I grew up in a faith community that frowned on contemporary music. And by contemporary, I mean anything post-1950. Drums, breathy singing, electric anything–all verboten, although there were inexplicable exceptions for southern gospel music.
As a teenager, I rebelled and began listening to forbidden music. One of the artists I discovered and devoured was Keith Green. It wasn’t the long hair, or the beard, or the beat–it was the message of his songs, a “no compromise” take on the Christian faith that grabbed me and shook up my views of what it meant to be a believer. 
You might be wondering why I’m telling you this. Green was my first contact with the “Jesus People” movement, which David Stowe has written about in his new book, No Sympathy for the Devil: Christian Pop Music and the Transformation of American Evangelicalism.  He argues that “the music of the late sixties and seventies . . . helped create a space at the heart of America’s commercial popular culture for talk of Jesus, God, and all things spiritual.” Additionally, “the spiritual emphasis of much of the decade’s popular music helped baby boomers and their offspring form an image of religion that reinforced the message delivered with increasing effectiveness by conservative evangelicals and the Religious Right” (2).
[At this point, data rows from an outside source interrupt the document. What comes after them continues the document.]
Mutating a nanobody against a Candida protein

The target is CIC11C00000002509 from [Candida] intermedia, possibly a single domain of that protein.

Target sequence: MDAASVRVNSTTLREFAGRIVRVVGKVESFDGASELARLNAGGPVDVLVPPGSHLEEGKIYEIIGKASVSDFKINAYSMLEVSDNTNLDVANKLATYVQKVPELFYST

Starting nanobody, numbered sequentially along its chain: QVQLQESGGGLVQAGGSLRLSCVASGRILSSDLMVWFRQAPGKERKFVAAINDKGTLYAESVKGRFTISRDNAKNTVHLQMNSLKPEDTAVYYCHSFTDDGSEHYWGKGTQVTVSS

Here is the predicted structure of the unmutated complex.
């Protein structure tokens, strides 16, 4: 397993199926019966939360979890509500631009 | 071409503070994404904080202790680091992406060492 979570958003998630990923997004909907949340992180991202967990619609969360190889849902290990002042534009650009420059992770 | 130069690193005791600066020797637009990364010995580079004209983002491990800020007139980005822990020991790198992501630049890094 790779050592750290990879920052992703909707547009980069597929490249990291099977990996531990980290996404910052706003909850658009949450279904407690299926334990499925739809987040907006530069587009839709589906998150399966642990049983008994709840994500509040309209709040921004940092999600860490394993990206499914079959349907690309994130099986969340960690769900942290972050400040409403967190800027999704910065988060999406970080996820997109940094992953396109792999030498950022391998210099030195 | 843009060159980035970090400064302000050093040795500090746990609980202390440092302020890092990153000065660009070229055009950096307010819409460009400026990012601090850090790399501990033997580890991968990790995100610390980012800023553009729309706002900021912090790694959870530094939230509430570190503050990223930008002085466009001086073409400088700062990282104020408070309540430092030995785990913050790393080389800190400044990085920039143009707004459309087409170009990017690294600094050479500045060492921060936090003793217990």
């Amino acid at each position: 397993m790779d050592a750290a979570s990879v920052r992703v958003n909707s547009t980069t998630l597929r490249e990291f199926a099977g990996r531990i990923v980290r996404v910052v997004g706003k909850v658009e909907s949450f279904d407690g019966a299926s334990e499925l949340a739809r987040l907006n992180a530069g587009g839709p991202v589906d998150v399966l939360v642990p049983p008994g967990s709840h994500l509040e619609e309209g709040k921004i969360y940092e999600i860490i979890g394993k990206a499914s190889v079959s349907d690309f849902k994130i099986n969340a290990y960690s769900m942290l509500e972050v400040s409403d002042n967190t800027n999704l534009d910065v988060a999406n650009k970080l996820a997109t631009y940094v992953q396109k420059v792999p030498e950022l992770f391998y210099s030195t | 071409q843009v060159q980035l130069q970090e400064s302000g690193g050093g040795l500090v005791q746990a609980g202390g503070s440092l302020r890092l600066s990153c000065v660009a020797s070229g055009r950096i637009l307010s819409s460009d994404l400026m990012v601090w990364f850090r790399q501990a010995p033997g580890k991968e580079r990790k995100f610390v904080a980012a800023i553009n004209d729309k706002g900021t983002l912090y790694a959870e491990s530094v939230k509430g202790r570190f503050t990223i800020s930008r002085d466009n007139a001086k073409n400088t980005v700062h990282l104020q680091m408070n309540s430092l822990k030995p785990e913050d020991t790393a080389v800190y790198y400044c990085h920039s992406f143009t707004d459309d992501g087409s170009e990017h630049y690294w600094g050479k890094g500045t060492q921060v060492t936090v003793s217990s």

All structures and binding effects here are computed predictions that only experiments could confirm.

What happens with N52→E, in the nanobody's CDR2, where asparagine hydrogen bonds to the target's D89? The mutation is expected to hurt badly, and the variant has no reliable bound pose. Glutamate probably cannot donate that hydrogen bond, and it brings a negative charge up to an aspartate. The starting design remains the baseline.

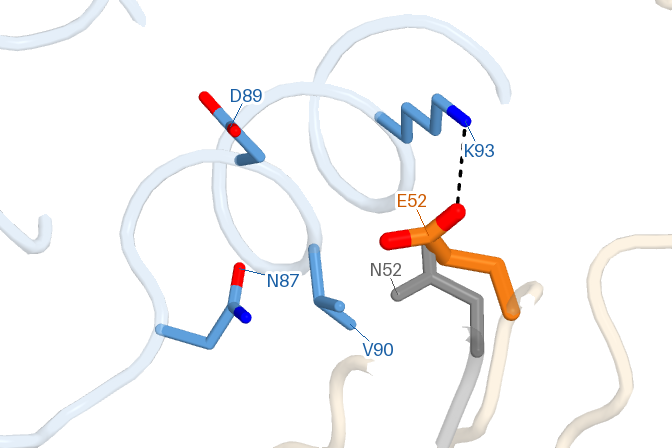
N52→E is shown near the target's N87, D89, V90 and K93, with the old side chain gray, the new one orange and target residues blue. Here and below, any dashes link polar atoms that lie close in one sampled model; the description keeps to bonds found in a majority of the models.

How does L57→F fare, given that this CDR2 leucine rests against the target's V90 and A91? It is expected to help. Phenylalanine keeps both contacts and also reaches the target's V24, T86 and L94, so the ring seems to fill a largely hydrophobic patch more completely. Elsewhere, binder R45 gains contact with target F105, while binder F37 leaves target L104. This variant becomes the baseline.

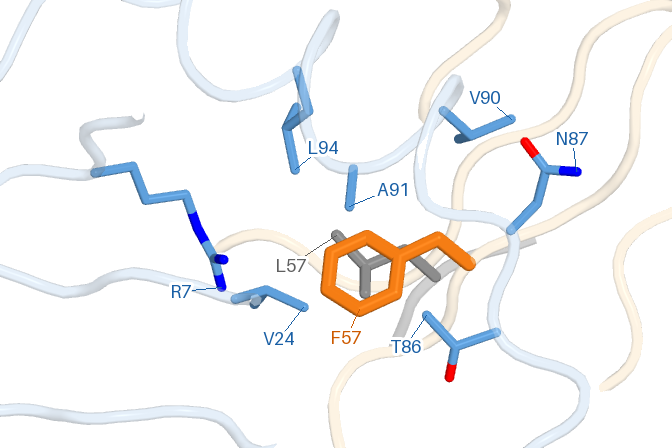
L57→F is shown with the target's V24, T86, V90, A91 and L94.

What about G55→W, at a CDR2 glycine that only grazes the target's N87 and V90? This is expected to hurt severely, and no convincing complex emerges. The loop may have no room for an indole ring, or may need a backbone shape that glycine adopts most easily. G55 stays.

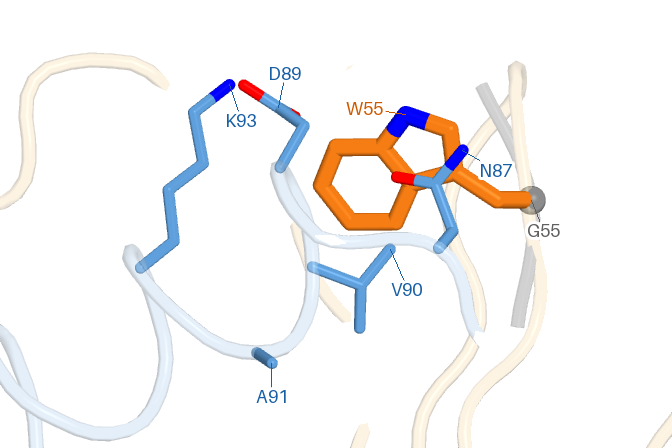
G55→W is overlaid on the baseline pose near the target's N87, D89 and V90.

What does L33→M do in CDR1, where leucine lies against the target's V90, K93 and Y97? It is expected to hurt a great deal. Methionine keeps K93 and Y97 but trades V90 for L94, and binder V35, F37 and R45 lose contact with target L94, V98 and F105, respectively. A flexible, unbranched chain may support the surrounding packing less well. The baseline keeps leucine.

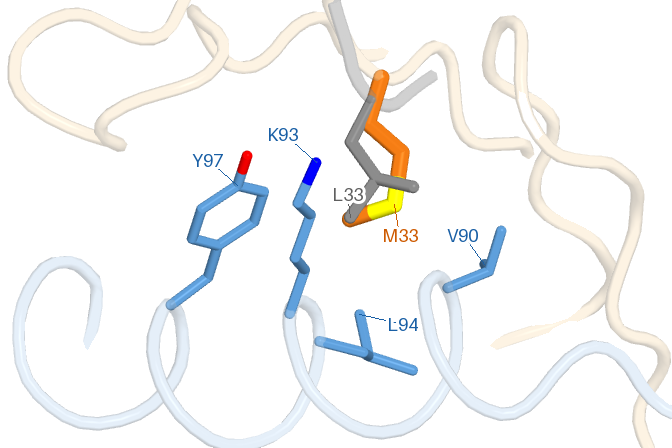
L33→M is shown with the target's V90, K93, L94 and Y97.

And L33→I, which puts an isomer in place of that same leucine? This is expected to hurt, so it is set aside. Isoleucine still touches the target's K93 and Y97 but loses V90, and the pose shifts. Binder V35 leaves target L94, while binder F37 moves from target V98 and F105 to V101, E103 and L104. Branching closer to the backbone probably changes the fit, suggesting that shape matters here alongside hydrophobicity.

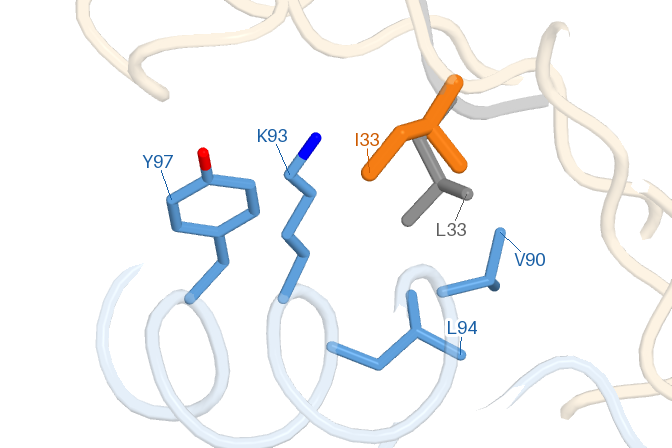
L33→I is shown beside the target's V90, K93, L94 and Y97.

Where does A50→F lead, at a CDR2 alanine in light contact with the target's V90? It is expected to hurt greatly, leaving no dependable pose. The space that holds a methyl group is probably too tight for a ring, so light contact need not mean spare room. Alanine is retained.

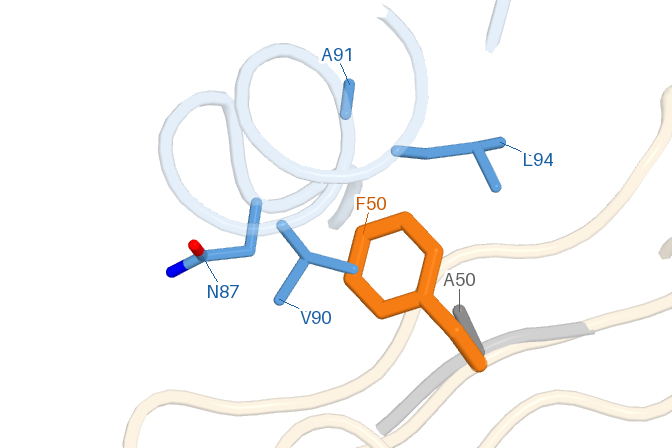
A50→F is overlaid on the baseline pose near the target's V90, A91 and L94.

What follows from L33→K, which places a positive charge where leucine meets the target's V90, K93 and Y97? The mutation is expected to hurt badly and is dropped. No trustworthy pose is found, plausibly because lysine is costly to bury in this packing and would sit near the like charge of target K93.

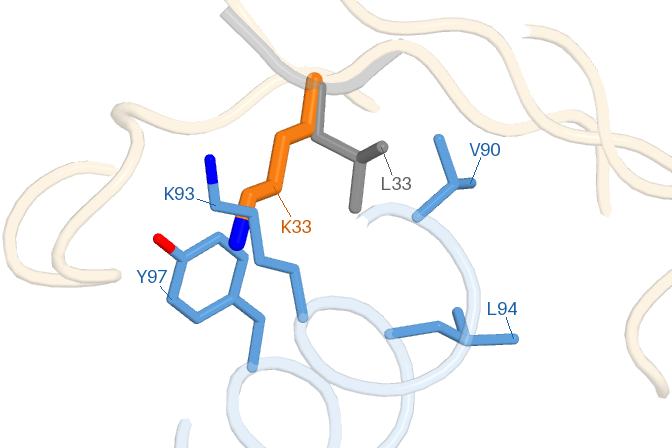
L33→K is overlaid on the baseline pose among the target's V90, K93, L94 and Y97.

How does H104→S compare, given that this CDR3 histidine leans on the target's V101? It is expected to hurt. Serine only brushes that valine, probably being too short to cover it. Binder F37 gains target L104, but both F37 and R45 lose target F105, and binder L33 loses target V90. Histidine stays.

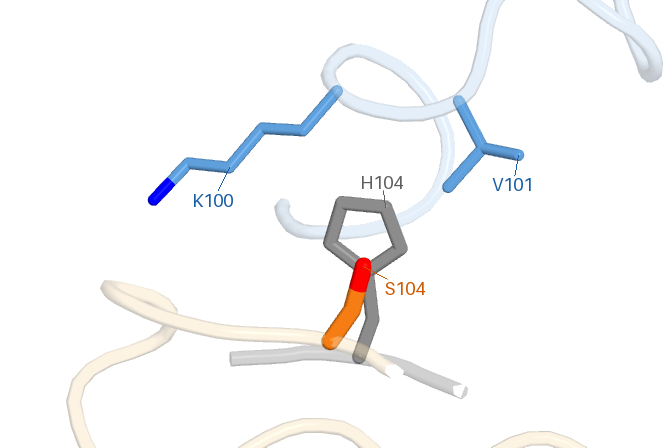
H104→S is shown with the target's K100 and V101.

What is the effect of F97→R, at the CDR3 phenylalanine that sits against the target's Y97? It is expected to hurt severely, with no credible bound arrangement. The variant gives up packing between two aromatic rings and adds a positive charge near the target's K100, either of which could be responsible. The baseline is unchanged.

Proposing that southern California was “the epicenter–the ‘Burned-Over District’–of the Jesus Movement,” Stowe begins with a look at the Jesus People (essentially Christian hippies) and their pairing of modern musical styles with Christian lyrics and themes (17). Larry Norman and Love Song were two of the popular artists emerging from these early years, with Second Chapter of Acts and Keith Green coming later in the 1970s. Maranatha! Music was also a major factor in early Jesus People music, eventually spawning the modern praise and worship genre exemplified today by Hillsong, Chris Tomlin, Matt Redman, and the soon-to-be-defunct David Crowder Band (200).
The Jesus People were only part of the movement toward a more Christian-oriented popular music, though. Broadway plays (Godspell, Jesus Christ Superstar) and mainstream artists (Johnny Cash, Bob Dylan) also created music that incorporated Christian lyrics and themes. Some, such as Dylan, even witnessed (passionately, in his case) from the stage between songs:
“I told you ‘The Times They Are a-Changing,’ and they did,” he reminded an audience in Albuquerque. “I said the answer was ‘Blowing in the Wind,’ and it was. I’m telling you now Jesus is coming back, and He is!–And there is no other way of salvation.” (230)
B.J. Thomas, Barry McGuire, Kris Kristofferson–the high-profile converts lined up to join the Jesus Train to Somewhere.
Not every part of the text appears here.